In 2006, Don Wenner earned his real estate license and launched the company’s first affiliated business, DLP Realty.

Two years later, Wenner flipped 20 homes and sold 200.

In 2009, Wenner founded DLP Real Estate Capital, a private financial services and real estate investment company. With two headquarters, one in Bethlehem, Pa. and another in St. Augustine, Fla., the company has been on Inc. 5000’s list of fastest growing companies for eight years in a row and has more than $1.5 billion in assets under management.

Since founding DLP Real Estate Capital 15 years ago, Wenner built a portfolio of affiliated businesses focused on real estate lending, real estate investing, property management, construction management and title services with St. Augustine, Fla.-based DLP Closing Services.

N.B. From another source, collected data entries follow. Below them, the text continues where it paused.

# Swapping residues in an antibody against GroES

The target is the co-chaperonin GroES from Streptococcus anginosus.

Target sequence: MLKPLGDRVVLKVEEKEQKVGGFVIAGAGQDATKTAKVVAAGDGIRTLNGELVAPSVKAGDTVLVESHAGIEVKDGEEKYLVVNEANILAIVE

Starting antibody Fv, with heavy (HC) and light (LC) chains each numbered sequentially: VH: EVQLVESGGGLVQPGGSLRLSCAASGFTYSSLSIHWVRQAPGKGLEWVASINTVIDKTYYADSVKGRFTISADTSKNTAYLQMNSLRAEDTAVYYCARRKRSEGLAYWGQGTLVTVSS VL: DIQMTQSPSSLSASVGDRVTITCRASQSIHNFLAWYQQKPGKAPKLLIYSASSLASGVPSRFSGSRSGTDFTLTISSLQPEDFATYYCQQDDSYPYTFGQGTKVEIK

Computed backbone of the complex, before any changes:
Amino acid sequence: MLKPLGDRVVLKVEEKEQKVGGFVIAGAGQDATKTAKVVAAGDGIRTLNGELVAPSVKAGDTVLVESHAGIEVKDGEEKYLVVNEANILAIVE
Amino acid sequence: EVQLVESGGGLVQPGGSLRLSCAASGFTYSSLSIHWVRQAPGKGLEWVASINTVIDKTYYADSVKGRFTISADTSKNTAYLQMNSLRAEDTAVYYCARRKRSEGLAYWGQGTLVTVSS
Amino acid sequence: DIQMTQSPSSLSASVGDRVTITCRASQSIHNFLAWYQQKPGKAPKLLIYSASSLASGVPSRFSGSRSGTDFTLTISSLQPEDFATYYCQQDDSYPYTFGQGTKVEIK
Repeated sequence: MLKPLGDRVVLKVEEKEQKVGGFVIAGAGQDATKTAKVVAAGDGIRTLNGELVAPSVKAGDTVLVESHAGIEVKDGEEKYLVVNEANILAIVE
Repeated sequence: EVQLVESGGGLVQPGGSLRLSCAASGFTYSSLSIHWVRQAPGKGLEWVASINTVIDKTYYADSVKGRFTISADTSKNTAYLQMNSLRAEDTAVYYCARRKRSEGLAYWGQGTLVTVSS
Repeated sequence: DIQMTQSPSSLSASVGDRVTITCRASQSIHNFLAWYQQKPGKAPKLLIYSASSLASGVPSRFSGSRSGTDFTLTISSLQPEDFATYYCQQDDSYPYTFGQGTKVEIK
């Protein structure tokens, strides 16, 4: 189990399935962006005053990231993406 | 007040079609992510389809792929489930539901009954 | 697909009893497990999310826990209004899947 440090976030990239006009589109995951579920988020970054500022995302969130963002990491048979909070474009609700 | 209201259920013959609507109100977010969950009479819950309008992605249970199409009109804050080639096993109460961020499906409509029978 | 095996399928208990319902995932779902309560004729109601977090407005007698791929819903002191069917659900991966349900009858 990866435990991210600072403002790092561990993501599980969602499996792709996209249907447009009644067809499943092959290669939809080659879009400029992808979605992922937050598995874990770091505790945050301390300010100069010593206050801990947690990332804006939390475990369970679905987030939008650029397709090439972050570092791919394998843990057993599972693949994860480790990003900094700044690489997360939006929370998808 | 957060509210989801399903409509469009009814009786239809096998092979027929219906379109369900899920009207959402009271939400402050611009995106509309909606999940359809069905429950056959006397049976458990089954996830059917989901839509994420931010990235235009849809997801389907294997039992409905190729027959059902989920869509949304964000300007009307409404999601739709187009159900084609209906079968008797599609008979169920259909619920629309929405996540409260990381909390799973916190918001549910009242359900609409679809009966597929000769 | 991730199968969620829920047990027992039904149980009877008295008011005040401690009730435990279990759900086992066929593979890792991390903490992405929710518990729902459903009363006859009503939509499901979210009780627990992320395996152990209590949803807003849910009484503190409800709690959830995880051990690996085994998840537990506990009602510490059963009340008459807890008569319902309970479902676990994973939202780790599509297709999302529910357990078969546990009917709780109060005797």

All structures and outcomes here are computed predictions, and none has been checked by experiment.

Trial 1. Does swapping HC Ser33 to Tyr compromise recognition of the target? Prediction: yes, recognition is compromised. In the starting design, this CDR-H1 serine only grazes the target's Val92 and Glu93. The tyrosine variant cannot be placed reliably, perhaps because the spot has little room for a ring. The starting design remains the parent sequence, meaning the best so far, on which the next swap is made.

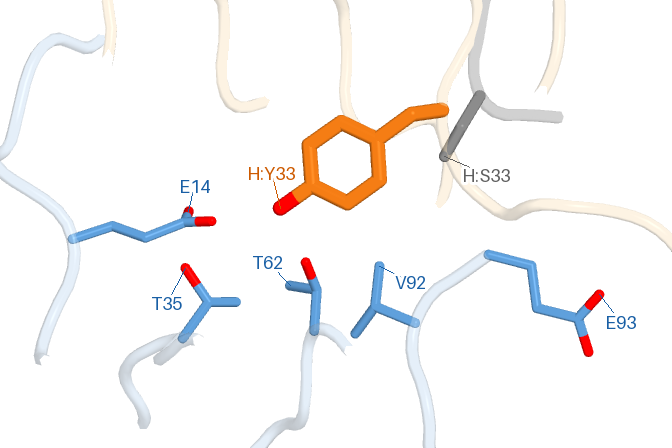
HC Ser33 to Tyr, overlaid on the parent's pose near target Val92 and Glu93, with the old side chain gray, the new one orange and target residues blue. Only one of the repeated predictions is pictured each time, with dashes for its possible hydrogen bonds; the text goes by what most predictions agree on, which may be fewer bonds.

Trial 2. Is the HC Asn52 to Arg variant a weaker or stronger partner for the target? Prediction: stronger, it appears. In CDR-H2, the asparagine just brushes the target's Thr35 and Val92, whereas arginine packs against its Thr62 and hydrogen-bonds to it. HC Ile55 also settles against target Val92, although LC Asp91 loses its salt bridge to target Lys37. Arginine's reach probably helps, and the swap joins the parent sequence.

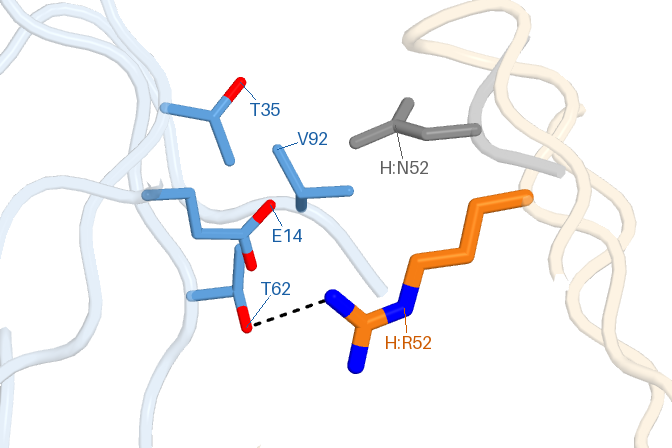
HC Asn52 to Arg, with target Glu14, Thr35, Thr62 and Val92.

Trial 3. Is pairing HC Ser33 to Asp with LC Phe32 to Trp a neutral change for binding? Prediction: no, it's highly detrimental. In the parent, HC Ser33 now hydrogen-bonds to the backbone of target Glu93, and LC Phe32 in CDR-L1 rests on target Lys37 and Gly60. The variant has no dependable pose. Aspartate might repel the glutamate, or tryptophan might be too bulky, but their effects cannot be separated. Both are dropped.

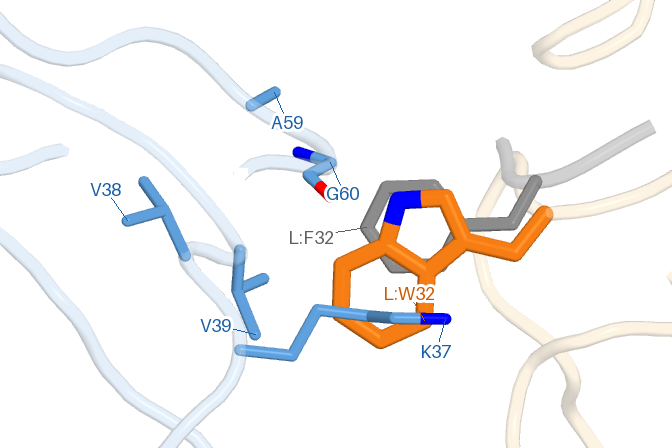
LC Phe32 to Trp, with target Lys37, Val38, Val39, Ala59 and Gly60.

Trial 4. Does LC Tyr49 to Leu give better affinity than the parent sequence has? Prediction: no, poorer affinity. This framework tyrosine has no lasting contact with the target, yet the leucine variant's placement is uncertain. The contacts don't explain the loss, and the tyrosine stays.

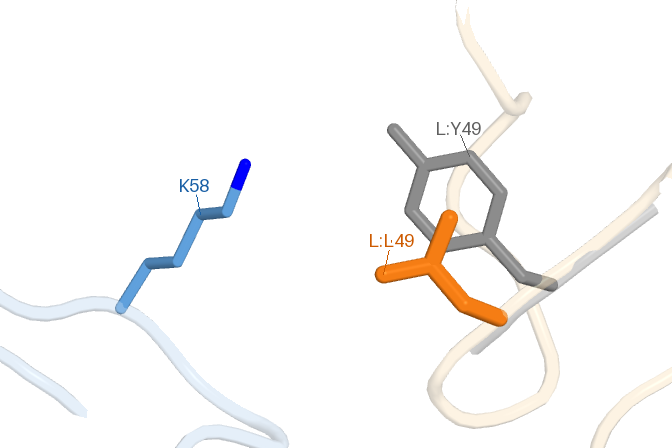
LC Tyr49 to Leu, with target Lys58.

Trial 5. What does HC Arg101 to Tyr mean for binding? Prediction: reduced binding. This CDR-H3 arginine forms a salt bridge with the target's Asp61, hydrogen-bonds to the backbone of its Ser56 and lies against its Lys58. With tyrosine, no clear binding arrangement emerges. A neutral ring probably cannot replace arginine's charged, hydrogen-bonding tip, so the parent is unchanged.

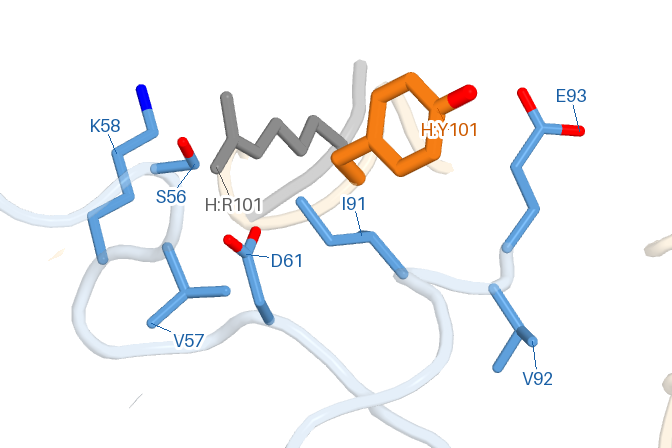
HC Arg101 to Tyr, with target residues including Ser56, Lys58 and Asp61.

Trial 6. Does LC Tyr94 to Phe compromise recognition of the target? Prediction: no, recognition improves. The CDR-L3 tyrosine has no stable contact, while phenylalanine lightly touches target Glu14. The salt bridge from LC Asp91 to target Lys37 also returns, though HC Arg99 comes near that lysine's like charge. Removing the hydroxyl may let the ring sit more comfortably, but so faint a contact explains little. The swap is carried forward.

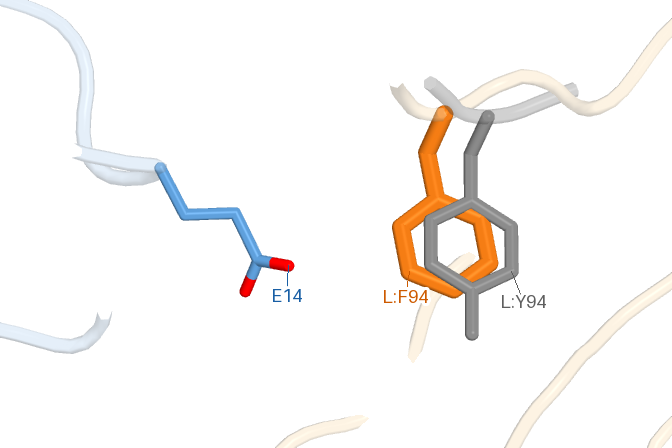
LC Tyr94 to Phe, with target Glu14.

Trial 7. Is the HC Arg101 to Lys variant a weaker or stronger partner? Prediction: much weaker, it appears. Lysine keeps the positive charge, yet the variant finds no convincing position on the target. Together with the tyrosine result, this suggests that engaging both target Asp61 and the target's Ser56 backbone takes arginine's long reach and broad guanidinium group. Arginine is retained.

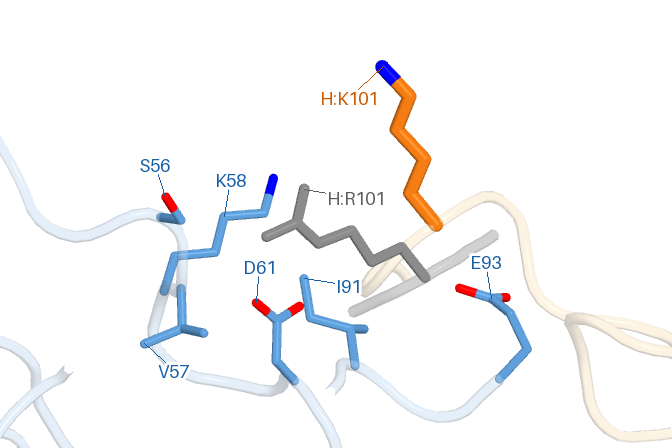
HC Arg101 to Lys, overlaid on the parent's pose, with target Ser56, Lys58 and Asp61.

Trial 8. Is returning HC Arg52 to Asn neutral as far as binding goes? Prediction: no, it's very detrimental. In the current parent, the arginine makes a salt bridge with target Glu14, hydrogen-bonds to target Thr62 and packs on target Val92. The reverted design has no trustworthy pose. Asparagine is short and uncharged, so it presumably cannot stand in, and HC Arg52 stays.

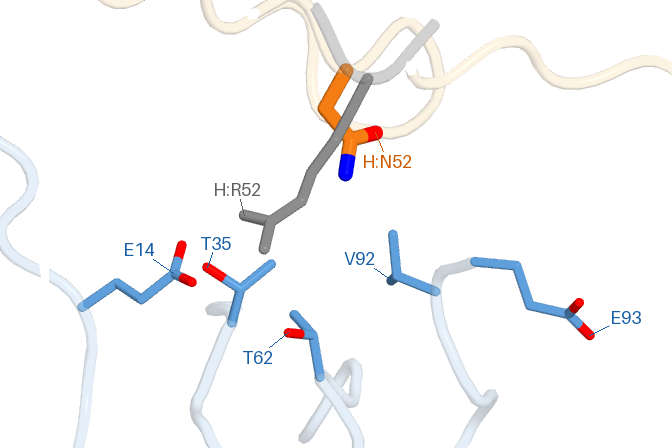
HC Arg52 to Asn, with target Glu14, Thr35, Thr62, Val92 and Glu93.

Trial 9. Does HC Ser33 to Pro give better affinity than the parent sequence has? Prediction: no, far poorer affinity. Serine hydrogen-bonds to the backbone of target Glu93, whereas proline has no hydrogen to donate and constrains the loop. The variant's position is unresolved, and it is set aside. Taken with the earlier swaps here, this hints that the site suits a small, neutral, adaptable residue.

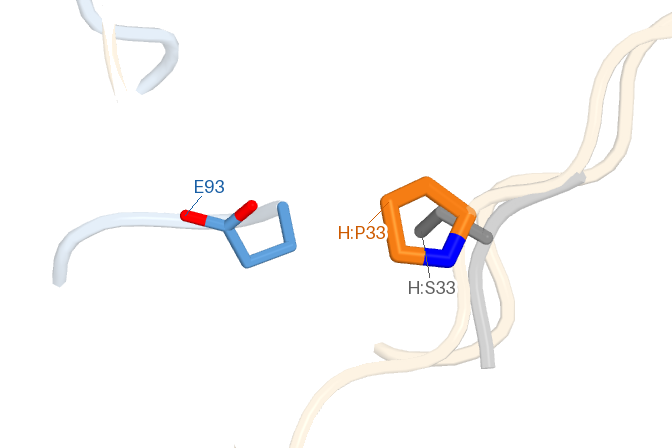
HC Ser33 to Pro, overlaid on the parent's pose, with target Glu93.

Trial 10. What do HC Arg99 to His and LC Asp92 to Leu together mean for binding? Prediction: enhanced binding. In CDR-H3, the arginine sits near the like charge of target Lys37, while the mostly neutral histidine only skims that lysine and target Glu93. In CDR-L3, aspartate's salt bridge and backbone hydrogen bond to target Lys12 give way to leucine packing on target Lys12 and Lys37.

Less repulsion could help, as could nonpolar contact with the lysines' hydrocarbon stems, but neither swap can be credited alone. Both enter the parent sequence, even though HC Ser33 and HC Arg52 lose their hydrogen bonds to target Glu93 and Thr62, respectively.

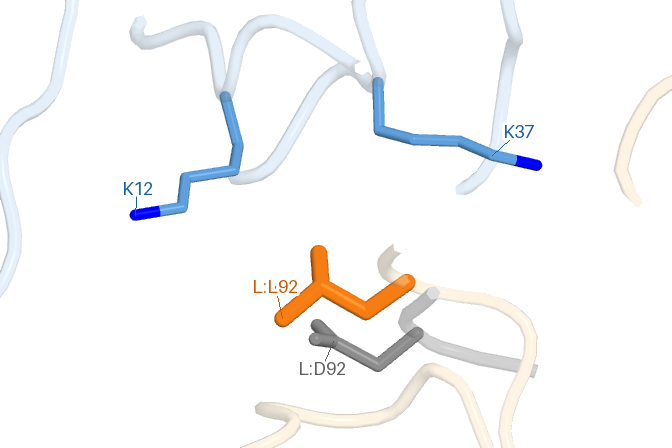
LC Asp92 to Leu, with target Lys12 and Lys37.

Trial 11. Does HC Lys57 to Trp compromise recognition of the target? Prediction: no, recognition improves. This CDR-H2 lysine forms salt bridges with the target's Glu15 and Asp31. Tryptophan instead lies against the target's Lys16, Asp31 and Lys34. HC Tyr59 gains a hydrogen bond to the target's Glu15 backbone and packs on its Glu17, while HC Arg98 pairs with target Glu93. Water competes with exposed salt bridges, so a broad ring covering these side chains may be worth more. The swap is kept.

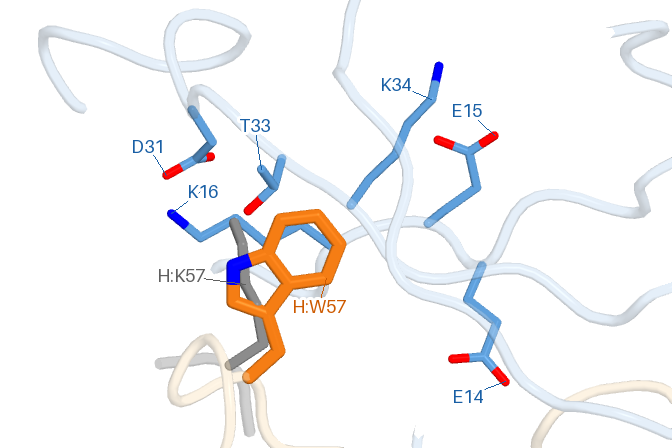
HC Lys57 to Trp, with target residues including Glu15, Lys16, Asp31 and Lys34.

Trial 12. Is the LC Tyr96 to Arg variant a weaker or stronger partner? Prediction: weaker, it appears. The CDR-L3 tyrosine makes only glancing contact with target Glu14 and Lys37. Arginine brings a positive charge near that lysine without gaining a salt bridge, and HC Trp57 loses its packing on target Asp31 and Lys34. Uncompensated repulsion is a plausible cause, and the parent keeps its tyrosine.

“Our CEO really saw a benefit in having a streamlined process across the board to handle all these closings,” Amanda Dean, president of DLP Closing Services, told RESPA News. “The best benefit that affiliated organizations bring in my eyes is the ability to set up streamlined processes that benefit not only the company – but the customer. If they’re working with one of our affiliated businesses, we have the system down in how we handle orders, how we accept those orders and how we get additional information to allow us to process those transactions. So, basically, you’re able to establish nice, compliant workflows between the different businesses, and it just really makes a seamless experience for everybody involved.”

Pump the brakes

Dean also is a real estate and title insurance attorney who has helped title companies refine closing procedures and assimilate to the new Consumer Financial Protection Bureau (CFPB) climate and TRID mandates. When it comes to RESPA compliance, Dean has evolved over time in her approach.

“In the past, I used to get very excited when I’d be approached about one of these partnerships,” she said. “You’re thinking, `Wow, we can make all this money, really leverage these great partnerships, and it will be a piece of cake.’ More recently, and after gaining further experience, when I’m approached with these opportunities, I kind of pump the brakes. I think of actual RESPA compliance before even deep diving further into those discussions. I wouldn’t even start real conversations with a potential partner until the compliance aspect was covered, to basically feel out how each partner receives that RESPA compliant message.

“It’s almost like a little test in the beginning. If I get pushback during those talks, even after I’ve explained the `why’ of running the business this way, the talks usually don’t go any further.”

Dean said the first question she would now have for potential AfBA partners is how the potential partner feels about RESPA compliance. She added that other DLP executives – including the CEO, chief legal officer and CFO – generally back her decisions on compliance.

“They protect that compliance with the same heart and ferociousness as me,” she said. “For instance, we’re moving into a new building and the CEO’s first question was what do we need to do to that space to make it RESPA compliant? That's a blessing. And so I absolutely knew that this was the right place to be. This group wants to do it the right way.”

Dean said in the beginning stages of talks with potential affiliated partners, oftentimes the pushback to RESPA compliance is simply an education issue.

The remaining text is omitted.